=== DIRECTIONS FOR THIS TASK ===
Please output every record below exactly as written, leaving out any pictures.

Stored data entries
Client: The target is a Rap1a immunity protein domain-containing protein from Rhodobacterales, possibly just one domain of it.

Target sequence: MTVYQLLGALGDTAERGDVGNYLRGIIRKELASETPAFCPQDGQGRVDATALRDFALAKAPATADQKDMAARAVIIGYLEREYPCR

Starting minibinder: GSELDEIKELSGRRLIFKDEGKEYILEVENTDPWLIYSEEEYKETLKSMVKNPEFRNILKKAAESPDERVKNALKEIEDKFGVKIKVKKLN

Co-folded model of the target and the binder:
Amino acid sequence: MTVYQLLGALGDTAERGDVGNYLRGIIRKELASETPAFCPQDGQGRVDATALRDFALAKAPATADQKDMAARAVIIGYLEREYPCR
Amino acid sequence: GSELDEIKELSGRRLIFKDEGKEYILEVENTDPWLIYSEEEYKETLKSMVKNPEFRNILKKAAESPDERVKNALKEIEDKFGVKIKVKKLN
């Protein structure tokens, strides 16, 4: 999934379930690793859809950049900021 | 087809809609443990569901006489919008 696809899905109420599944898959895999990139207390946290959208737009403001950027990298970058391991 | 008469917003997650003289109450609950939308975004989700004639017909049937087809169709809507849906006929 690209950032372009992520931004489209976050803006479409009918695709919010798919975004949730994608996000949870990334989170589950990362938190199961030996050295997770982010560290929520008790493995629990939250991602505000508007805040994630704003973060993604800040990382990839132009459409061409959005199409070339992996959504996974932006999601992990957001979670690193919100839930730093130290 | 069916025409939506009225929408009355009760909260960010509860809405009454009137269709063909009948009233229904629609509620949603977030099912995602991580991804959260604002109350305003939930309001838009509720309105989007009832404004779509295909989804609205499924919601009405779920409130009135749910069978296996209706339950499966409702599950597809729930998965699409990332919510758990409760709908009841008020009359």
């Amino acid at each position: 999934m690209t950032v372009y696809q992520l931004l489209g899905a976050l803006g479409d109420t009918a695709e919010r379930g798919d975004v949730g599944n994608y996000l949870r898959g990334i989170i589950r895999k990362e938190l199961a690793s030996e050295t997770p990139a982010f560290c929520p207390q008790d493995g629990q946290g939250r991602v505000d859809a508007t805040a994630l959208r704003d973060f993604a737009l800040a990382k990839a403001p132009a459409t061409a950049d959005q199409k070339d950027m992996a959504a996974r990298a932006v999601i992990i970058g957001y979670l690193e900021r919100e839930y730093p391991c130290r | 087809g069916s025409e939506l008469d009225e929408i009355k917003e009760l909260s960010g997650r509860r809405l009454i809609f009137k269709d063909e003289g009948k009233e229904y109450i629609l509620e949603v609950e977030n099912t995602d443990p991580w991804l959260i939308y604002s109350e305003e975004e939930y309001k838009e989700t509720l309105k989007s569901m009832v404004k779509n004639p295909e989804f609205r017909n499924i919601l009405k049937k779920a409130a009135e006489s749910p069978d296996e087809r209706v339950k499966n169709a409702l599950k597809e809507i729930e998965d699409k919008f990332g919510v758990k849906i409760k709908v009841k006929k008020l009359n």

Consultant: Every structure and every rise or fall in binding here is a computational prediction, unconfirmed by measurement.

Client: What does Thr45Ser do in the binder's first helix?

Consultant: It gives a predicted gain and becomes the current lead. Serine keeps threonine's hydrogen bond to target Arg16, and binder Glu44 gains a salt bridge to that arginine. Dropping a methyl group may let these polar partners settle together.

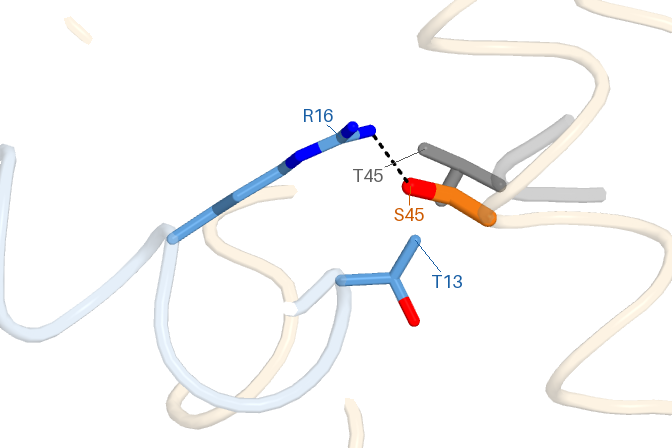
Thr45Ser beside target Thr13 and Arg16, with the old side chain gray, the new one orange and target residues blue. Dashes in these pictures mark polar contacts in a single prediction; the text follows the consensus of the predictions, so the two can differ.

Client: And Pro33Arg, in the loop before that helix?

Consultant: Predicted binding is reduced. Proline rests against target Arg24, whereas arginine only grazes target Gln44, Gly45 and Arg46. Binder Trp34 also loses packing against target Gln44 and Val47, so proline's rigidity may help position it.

=== RESPONSE AREA ===
Client: The target is a Rap1a immunity protein domain-containing protein from Rhodobacterales, possibly just one domain of it.

Target sequence: MTVYQLLGALGDTAERGDVGNYLRGIIRKELASETPAFCPQDGQGRVDATALRDFALAKAPATADQKDMAARAVIIGYLEREYPCR

Starting minibinder: GSELDEIKELSGRRLIFKDEGKEYILEVENTDPWLIYSEEEYKETLKSMVKNPEFRNILKKAAESPDERVKNALKEIEDKFGVKIKVKKLN

Co-folded model of the target and the binder:
Amino acid sequence: MTVYQLLGALGDTAERGDVGNYLRGIIRKELASETPAFCPQDGQGRVDATALRDFALAKAPATADQKDMAARAVIIGYLEREYPCR
Amino acid sequence: GSELDEIKELSGRRLIFKDEGKEYILEVENTDPWLIYSEEEYKETLKSMVKNPEFRNILKKAAESPDERVKNALKEIEDKFGVKIKVKKLN
């Protein structure tokens, strides 16, 4: 999934379930690793859809950049900021 | 087809809609443990569901006489919008 696809899905109420599944898959895999990139207390946290959208737009403001950027990298970058391991 | 008469917003997650003289109450609950939308975004989700004639017909049937087809169709809507849906006929 690209950032372009992520931004489209976050803006479409009918695709919010798919975004949730994608996000949870990334989170589950990362938190199961030996050295997770982010560290929520008790493995629990939250991602505000508007805040994630704003973060993604800040990382990839132009459409061409959005199409070339992996959504996974932006999601992990957001979670690193919100839930730093130290 | 069916025409939506009225929408009355009760909260960010509860809405009454009137269709063909009948009233229904629609509620949603977030099912995602991580991804959260604002109350305003939930309001838009509720309105989007009832404004779509295909989804609205499924919601009405779920409130009135749910069978296996209706339950499966409702599950597809729930998965699409990332919510758990409760709908009841008020009359």
């Amino acid at each position: 999934m690209t950032v372009y696809q992520l931004l489209g899905a976050l803006g479409d109420t009918a695709e919010r379930g798919d975004v949730g599944n994608y996000l949870r898959g990334i989170i589950r895999k990362e938190l199961a690793s030996e050295t997770p990139a982010f560290c929520p207390q008790d493995g629990q946290g939250r991602v505000d859809a508007t805040a994630l959208r704003d973060f993604a737009l800040a990382k990839a403001p132009a459409t061409a950049d959005q199409k070339d950027m992996a959504a996974r990298a932006v999601i992990i970058g957001y979670l690193e900021r919100e839930y730093p391991c130290r | 087809g069916s025409e939506l008469d009225e929408i009355k917003e009760l909260s960010g997650r509860r809405l009454i809609f009137k269709d063909e003289g009948k009233e229904y109450i629609l509620e949603v609950e977030n099912t995602d443990p991580w991804l959260i939308y604002s109350e305003e975004e939930y309001k838009e989700t509720l309105k989007s569901m009832v404004k779509n004639p295909e989804f609205r017909n499924i919601l009405k049937k779920a409130a009135e006489s749910p069978d296996e087809r209706v339950k499966n169709a409702l599950k597809e809507i729930e998965d699409k919008f990332g919510v758990k849906i409760k709908v009841k006929k008020l009359n």

Consultant: Every structure and every rise or fall in binding here is a computational prediction, unconfirmed by measurement.

Client: What does Thr45Ser do in the binder's first helix?

Consultant: It gives a predicted gain and becomes the current lead. Serine keeps threonine's hydrogen bond to target Arg16, and binder Glu44 gains a salt bridge to that arginine. Dropping a methyl group may let these polar partners settle together.

Thr45Ser beside target Thr13 and Arg16, with the old side chain gray, the new one orange and target residues blue. Dashes in these pictures mark polar contacts in a single prediction; the text follows the consensus of the predictions, so the two can differ.

Client: And Pro33Arg, in the loop before that helix?

Consultant: Predicted binding is reduced. Proline rests against target Arg24, whereas arginine only grazes target Gln44, Gly45 and Arg46. Binder Trp34 also loses packing against target Gln44 and Val47, so proline's rigidity may help position it.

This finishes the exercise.